Gli avvenimenti dell’ultimo anno riguardanti l’Olio di Palma (OP) sono forse un caso più unico che raro nella storia del cibo, perché per la prima volta il flusso decisionale sembra del tutto invertito rispetto a quello usuale.
Per l’OP, le multinazionali alimentari e la stessa grande distribuzione organizzata (GDO) hanno ricevuto dal basso, ovvero dai consumatori, una fortissima pressione perché un ingrediente diffuso come l’OP fosse bandito dai prodotti finiti e addirittura tutti i possibili prodotti trasformati che lo vedono utilizzato come ingrediente ritirati dagli scaffali della GDO.
L’OP è un antico grasso di origine vegetale prodotto a partire dal frutto della palma, come nel caso dell’olio extravergine d’oliva, da non confondere con l’olio di palmisto che invece si produce a partire dai semi di palma che è di qualità molto più scadente e che contiene fino all’82% di acidi grassi saturi.
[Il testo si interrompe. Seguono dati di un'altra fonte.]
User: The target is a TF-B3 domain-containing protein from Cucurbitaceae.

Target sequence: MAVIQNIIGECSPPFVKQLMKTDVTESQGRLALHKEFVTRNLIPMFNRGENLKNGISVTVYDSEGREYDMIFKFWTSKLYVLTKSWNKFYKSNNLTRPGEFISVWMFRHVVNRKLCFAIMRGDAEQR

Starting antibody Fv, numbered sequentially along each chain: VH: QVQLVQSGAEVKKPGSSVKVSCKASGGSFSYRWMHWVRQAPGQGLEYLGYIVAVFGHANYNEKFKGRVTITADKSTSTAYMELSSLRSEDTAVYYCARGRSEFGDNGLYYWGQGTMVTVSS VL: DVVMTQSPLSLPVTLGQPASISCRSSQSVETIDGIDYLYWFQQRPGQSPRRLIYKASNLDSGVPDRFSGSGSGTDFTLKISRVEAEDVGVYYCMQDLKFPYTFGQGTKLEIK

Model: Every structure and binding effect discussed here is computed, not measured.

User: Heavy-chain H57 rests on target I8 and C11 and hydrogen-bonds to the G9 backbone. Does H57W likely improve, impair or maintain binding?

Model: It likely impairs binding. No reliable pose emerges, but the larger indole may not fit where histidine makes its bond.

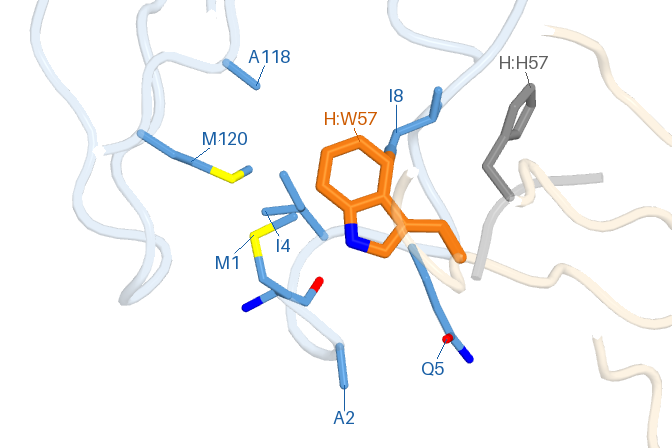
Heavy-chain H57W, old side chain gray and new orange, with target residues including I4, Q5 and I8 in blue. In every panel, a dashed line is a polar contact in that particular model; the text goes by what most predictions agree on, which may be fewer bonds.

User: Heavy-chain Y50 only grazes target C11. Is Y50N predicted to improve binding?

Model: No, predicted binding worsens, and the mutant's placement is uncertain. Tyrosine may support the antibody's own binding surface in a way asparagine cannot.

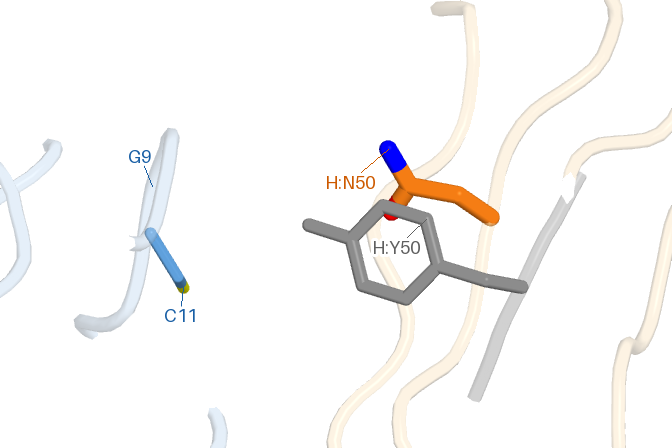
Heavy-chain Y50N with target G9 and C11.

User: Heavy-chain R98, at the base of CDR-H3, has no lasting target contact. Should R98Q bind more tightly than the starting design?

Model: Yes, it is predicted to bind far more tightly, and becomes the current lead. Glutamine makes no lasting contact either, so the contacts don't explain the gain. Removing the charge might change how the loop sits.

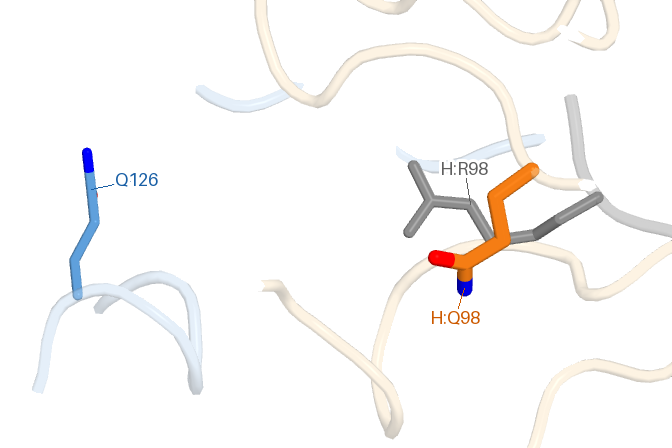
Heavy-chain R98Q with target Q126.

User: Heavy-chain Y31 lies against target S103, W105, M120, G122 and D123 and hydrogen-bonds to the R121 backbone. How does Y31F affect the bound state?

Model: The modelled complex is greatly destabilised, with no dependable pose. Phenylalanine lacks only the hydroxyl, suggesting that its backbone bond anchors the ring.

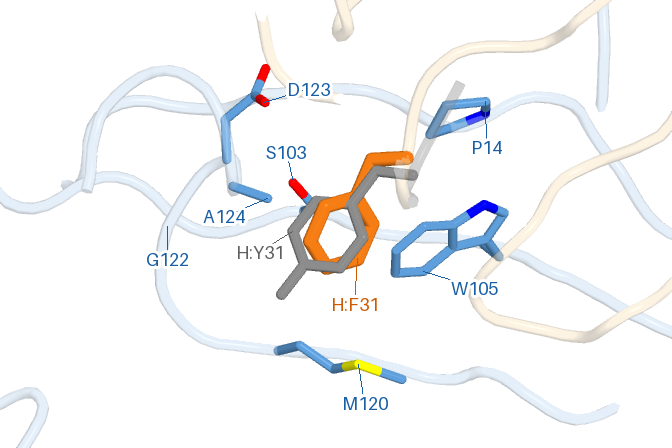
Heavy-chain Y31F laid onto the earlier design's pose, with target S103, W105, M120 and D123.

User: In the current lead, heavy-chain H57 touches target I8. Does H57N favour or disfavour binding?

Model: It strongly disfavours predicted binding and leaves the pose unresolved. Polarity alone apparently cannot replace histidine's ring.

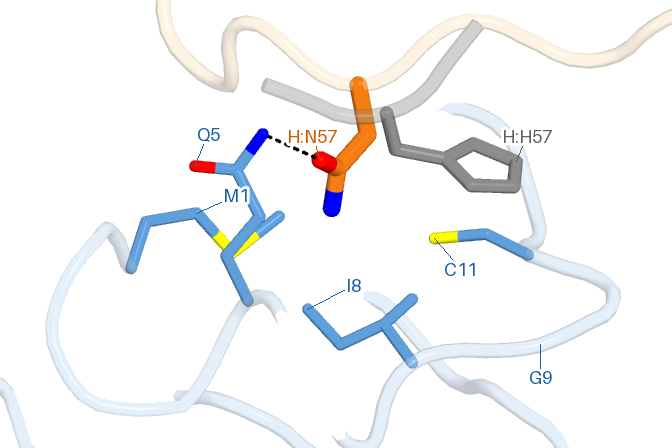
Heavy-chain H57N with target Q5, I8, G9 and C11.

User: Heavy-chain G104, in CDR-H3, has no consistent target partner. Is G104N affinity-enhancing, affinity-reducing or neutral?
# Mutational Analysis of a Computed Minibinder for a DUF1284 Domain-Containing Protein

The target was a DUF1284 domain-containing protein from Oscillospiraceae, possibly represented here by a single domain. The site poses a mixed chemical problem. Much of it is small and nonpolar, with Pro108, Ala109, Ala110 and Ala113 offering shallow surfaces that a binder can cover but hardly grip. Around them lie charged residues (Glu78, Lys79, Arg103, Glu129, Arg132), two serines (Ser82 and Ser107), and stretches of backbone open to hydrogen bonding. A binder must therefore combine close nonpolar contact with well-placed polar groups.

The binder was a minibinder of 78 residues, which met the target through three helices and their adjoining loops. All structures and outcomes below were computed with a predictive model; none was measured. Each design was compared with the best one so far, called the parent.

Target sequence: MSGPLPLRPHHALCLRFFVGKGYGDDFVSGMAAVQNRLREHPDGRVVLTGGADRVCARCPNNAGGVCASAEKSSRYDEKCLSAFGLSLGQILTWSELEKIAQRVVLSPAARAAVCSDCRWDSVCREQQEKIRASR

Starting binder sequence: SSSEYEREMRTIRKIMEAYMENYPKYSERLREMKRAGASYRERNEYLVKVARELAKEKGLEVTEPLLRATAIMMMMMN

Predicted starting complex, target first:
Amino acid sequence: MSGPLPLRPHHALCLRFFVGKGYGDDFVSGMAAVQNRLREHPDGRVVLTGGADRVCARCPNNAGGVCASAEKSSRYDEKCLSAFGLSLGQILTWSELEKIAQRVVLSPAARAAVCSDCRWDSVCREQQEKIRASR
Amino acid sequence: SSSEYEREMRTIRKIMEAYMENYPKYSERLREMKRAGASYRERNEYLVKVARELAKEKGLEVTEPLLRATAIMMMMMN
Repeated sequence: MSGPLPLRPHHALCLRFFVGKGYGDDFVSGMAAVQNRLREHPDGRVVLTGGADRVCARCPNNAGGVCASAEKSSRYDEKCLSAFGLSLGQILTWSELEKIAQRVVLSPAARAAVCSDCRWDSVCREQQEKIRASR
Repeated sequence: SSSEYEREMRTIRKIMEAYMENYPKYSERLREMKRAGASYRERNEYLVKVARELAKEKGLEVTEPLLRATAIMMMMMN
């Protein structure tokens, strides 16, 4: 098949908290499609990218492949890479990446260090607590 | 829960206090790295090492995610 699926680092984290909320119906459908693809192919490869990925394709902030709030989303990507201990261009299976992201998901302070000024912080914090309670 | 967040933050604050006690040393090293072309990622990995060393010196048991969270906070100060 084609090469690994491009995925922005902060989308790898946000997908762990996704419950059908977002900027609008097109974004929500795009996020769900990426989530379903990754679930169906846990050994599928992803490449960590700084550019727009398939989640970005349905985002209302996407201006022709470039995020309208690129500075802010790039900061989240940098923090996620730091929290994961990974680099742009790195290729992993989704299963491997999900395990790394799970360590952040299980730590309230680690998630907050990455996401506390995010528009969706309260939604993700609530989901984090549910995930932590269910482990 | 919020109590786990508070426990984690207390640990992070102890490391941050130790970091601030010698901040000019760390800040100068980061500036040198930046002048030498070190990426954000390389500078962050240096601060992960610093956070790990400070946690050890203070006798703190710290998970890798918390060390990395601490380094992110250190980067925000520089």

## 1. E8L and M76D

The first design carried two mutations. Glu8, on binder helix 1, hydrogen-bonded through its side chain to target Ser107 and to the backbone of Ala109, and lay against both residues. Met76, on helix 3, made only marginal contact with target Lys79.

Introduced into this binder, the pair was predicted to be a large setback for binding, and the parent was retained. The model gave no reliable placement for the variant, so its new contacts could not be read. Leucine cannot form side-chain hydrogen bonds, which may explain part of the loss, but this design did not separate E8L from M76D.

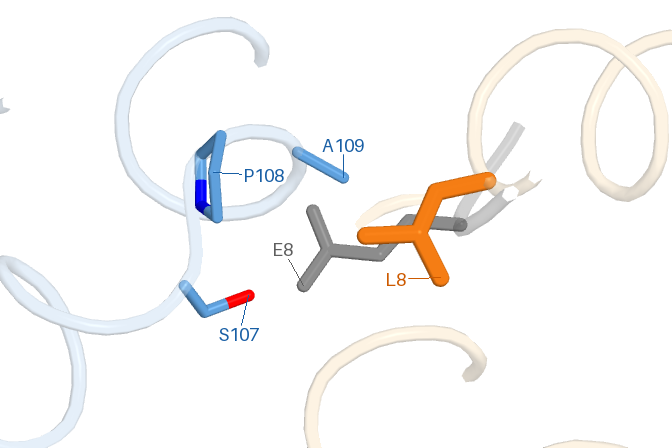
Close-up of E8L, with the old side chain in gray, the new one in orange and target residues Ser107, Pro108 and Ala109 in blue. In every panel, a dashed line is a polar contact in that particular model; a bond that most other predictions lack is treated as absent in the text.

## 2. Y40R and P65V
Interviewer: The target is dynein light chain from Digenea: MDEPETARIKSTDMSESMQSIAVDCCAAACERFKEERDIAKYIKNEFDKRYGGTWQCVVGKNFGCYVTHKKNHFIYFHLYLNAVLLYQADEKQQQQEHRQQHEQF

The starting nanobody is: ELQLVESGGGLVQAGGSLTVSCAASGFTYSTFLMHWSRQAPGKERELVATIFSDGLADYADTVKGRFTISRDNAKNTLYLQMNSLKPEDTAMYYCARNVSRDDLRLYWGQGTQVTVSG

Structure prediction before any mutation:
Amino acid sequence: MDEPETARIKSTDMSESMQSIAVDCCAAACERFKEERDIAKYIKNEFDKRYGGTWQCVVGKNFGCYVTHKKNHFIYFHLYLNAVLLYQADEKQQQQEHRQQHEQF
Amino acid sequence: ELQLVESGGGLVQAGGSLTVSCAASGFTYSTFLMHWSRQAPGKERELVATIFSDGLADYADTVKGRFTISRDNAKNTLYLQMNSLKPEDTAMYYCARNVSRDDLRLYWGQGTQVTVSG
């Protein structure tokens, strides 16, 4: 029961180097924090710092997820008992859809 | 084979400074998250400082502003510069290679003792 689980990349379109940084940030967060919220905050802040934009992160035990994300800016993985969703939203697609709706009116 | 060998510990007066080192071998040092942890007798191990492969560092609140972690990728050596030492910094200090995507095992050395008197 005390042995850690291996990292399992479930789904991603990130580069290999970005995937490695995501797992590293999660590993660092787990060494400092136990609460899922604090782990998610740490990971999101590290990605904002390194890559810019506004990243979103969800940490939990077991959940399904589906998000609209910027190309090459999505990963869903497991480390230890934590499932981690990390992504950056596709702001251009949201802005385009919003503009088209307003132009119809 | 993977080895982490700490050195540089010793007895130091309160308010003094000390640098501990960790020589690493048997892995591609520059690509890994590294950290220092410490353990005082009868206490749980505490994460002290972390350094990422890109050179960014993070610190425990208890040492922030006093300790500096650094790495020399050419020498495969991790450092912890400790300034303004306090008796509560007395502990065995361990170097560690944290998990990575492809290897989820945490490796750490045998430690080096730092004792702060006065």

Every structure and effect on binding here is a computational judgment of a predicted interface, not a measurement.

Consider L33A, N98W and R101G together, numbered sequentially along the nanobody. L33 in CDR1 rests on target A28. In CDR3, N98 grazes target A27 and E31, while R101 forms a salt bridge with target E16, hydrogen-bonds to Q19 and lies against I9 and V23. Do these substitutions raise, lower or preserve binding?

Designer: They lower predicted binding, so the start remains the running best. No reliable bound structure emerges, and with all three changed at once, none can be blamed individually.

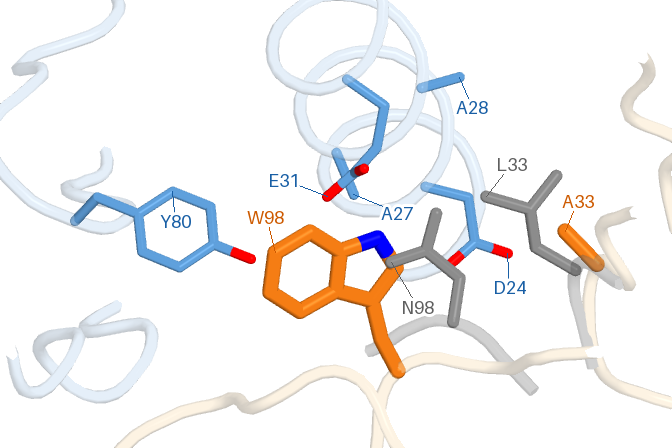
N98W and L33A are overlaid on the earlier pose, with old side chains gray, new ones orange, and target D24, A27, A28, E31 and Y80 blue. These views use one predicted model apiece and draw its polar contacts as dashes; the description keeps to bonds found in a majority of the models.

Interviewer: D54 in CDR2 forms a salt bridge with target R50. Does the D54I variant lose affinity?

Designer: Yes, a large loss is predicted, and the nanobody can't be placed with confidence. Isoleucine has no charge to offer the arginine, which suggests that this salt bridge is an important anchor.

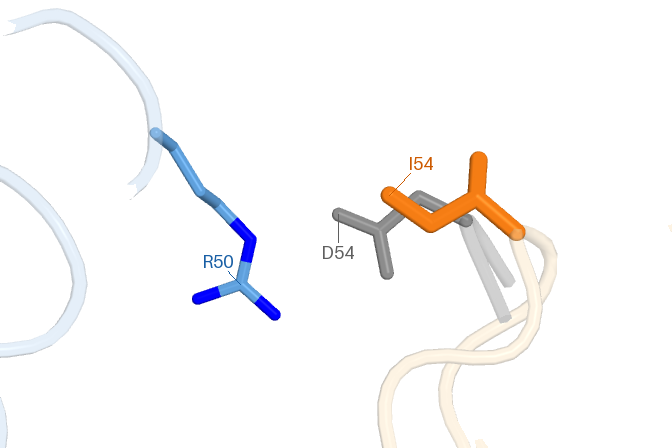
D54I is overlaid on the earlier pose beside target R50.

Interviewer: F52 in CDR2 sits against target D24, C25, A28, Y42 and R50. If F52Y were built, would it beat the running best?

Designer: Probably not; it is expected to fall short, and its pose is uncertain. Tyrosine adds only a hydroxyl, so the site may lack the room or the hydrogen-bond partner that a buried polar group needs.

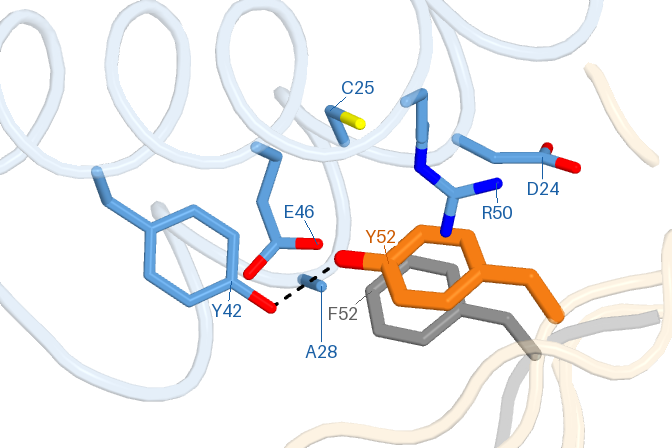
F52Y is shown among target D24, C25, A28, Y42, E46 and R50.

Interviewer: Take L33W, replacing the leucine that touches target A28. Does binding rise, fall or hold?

L’acido grasso predominante nell’OP è l’acido palmitico, presente tra il 39,5% e il 47,5 % su un totale complessivo di grassi saturi pari a circa il 55%.
Le quantità di acidi grassi saturi sono paragonabili a quelli del burro, dove però è presente circa il 50% in meno di acido palmitico che è invece considerato il più pericoloso perché favorisce la biosintesi del colesterolo e la formazione delle conseguenti placche aterosclerotiche.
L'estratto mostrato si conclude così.